Context and approach of the research

This research adopts a project-specific business model perspective (Kujala et al., 2010; Wikstrãm et al., 2010) and multidimensional perspective on value to investigate the value capture strategies of architectural firms. While paying attention to the unique project contexts in which firms operate and the multiple dimensions of value they aim to capture, the purpose is to generate a better understanding of how firms attempt to capture value in order to attain their strategic goals. The research also aims to facilitate architectural firms and other organizations in dealing with the value capture challenges they face in practice. To reach these two objectives, two main research questions are addressed:

  1. How do architectural firms capture value in construction projects?
  2. How can architectural firms be supported in developing strategies for value capture?

Drawing on 40 case-based interviews with architects and clients from 24 recently completed construction projects, as well as observational data from 17 project-oriented strategy meetings, the value capture strategies of architectural firms are examined both in retrospect and as they unfolded in practice. The empirical insights were synthesized in a toolkit that can be used by firms to engage in projects and manage their value capture activities in these projects with greater awareness. Through the adoption of an engaged scholarship approach (Van de Ven, 2007), the researcher’s background and continued involvement in architectural practice helped to assure the scientific and practical relevance of the research.

Findings

Three types of project-specific value capture strategies were identified:

  • Strategies to negotiate one’s role in a project
  • Strategies to capture value in the project-based interaction with a client
  • Strategies to attain firm goals in a project

Strategies to negotiate one’s role in a project

By negotiating a certain role in a project, architectural firms attempt to shape the conditions for value capture in it. Different roles are associated with different opportunities to capture value, as certain activities or responsibilities may or may not allow firms to appropriate monetary or professional value.
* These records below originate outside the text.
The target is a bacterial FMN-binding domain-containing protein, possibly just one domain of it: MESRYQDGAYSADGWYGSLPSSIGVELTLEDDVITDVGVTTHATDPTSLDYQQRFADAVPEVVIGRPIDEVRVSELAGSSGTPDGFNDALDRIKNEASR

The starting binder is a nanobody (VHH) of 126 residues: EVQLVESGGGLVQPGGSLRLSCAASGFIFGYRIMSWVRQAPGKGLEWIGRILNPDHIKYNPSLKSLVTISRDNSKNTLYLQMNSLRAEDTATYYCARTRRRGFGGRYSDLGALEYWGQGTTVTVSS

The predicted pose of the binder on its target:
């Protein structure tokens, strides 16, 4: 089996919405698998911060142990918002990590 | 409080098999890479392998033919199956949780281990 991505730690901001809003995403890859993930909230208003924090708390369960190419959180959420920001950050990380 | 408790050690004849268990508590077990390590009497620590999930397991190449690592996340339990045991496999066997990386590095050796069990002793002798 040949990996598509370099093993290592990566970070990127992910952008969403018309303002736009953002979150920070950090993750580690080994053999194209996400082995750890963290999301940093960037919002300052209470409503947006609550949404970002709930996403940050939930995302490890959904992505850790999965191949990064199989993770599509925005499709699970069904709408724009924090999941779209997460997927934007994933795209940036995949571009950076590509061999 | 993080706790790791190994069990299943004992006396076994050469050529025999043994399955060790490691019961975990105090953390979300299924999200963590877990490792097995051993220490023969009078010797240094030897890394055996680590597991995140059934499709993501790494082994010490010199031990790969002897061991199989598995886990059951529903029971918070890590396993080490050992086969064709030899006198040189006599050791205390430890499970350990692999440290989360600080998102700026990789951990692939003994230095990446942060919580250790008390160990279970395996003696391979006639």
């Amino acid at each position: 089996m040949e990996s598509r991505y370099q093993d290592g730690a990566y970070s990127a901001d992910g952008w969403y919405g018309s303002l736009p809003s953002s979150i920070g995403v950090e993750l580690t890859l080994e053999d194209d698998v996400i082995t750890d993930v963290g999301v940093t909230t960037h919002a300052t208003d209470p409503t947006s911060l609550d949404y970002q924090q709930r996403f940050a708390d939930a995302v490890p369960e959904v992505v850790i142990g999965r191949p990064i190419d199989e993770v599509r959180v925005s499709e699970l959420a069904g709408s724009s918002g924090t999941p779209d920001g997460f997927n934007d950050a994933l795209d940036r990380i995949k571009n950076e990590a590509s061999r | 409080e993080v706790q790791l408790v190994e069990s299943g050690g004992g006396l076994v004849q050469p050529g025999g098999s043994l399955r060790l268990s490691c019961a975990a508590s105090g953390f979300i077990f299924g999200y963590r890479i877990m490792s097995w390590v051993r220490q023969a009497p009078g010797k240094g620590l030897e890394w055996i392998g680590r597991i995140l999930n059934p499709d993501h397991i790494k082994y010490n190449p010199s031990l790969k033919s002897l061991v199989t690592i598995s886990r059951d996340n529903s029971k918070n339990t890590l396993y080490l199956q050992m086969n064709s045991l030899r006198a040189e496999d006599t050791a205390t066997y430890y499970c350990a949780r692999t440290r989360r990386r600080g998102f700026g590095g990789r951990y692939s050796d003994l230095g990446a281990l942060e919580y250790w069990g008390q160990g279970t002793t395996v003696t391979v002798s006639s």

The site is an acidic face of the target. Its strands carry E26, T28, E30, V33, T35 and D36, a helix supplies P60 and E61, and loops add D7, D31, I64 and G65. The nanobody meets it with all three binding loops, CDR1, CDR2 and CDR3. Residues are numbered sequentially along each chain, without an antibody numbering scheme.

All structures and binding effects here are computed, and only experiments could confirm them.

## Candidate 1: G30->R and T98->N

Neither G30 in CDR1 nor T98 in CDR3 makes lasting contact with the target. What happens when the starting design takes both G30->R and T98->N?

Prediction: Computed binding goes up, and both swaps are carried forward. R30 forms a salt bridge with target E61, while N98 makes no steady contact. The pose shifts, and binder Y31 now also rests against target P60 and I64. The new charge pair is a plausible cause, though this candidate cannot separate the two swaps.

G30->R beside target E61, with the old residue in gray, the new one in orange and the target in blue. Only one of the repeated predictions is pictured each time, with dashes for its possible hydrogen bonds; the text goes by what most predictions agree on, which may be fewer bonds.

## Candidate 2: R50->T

A boundary work lens (Gieryn, 1983; Gieryn, 1999) was used to investigate role negotiation strategies. The analysis indicates that architects use different strategies to negotiate the boundaries of their professional role, as they have different perceptions of what their professional expertise means when collaborating with other project actors. It was found that firms attempted to reinstate their role boundaries and return to the established situation when they felt that their professional expertise was not being valued. In addition, architects were found to bend their role boundaries to take on activities and responsibilities which were tailored to project demands when they considered their expertise to be constantly changing. Firms were also found to pioneer role boundaries and pursue an active break with the established situation when they considered their expertise as more broadly applicable.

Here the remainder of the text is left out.